惜言都快急哭了,傅长乐却是乖顺的很,闻言主动撑着床沿慢慢站起身来。
“等等。”封悠之终于出声,“她现在不能走。”
“怎么,封大夫莫不是知道什么内情?”
“没内情,只是以她现在的身子骨,如果戴指挥使不想神鉴署两日后多出一具尸体来,最好还是将人安置在我这。”
“无所谓。”戴玉通耸了耸肩,抬手一挥,“尸体的话,说不定还能让十三早些忍不住现身。”

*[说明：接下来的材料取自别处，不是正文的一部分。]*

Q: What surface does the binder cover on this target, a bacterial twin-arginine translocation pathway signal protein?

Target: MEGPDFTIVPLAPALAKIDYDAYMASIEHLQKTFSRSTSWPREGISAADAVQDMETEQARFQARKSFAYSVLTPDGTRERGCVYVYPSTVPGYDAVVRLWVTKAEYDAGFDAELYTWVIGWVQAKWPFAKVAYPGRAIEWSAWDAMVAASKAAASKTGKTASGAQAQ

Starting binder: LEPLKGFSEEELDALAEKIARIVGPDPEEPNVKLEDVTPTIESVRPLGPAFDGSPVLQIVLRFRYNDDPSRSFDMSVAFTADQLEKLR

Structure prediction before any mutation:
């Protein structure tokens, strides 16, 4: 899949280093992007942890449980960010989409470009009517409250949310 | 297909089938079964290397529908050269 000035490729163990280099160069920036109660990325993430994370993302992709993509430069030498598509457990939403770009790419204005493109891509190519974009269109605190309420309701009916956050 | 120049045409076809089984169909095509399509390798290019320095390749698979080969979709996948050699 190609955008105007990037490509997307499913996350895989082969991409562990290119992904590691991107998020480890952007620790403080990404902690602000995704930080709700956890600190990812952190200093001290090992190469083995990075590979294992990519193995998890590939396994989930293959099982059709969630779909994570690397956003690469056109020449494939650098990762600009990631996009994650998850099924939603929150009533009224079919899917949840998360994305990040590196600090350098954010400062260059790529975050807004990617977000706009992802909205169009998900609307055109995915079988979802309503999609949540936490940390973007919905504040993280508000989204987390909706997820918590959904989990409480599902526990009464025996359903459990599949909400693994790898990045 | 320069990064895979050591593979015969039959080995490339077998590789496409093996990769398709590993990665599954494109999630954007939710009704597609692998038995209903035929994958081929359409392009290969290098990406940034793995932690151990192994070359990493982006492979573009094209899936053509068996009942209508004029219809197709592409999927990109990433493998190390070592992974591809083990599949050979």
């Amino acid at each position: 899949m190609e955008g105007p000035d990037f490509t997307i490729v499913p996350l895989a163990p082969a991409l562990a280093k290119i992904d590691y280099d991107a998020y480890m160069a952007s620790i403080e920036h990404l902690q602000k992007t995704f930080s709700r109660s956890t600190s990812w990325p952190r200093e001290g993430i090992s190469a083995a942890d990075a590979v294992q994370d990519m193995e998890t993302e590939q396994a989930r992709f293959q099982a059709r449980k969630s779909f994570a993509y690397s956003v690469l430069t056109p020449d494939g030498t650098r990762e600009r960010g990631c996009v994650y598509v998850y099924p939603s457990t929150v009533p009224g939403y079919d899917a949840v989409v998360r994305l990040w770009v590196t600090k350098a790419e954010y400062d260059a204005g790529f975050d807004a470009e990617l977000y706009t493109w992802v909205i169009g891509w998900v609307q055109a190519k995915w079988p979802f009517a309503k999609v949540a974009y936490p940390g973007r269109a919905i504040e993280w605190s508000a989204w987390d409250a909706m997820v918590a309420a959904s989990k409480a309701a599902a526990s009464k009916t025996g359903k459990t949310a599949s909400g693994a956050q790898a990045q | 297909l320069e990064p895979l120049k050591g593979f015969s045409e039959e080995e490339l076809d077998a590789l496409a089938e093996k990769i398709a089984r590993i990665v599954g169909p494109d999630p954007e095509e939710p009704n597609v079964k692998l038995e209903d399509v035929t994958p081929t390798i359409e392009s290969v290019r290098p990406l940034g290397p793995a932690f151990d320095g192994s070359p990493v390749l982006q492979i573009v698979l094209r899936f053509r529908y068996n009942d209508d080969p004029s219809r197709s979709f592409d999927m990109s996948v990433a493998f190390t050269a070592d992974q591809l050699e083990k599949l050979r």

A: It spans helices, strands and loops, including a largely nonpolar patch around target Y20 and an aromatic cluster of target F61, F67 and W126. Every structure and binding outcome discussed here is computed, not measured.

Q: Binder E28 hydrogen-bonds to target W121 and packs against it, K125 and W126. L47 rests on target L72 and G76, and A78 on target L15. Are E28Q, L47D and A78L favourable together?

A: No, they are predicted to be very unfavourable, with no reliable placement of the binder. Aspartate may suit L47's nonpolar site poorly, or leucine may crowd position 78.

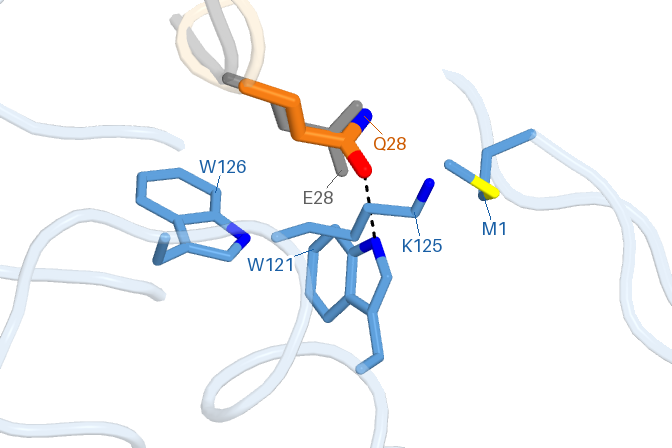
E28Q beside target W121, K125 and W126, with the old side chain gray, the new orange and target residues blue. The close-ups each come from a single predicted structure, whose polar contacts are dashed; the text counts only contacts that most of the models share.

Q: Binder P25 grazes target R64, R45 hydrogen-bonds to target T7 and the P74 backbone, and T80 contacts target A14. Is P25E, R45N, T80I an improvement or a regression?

神鉴署的侍卫抱拳道了一声“得罪”,随即跨步上前,就要抓住傅长乐的肩膀。
傅长乐不躲不闪,右手暗暗握拳猛的发力,拳头的位置不偏不倚,正好敲在对方上臂骨末端。
那侍卫的麻筋脉被捉,整条胳膊瞬间脱力。
他在心中暗道一声大意,果断换用左拳直直砸向傅长乐的面门。
这一切都发生在电光火石之间,神鉴署的其他人还没反应过来,就见病蔫蔫似乎风吹就倒的傅长乐侧身一避,然后不退反进,借着那侍卫拳头的去势突然弯腰,狠狠踹在他左脚腕的麻筋上。
那侍卫万万没想到自己竟在同一招上栽了两次,但奈何此时大局已定,傅长乐一个肘击,将人彻底击倒在地。
“我这人啊……”
傅长乐偏头咳了两声,手背随意一抹,继而抬头缓缓扫视众人,不紧不慢道:“我这人啊,最讨厌有人抓我肩膀了。”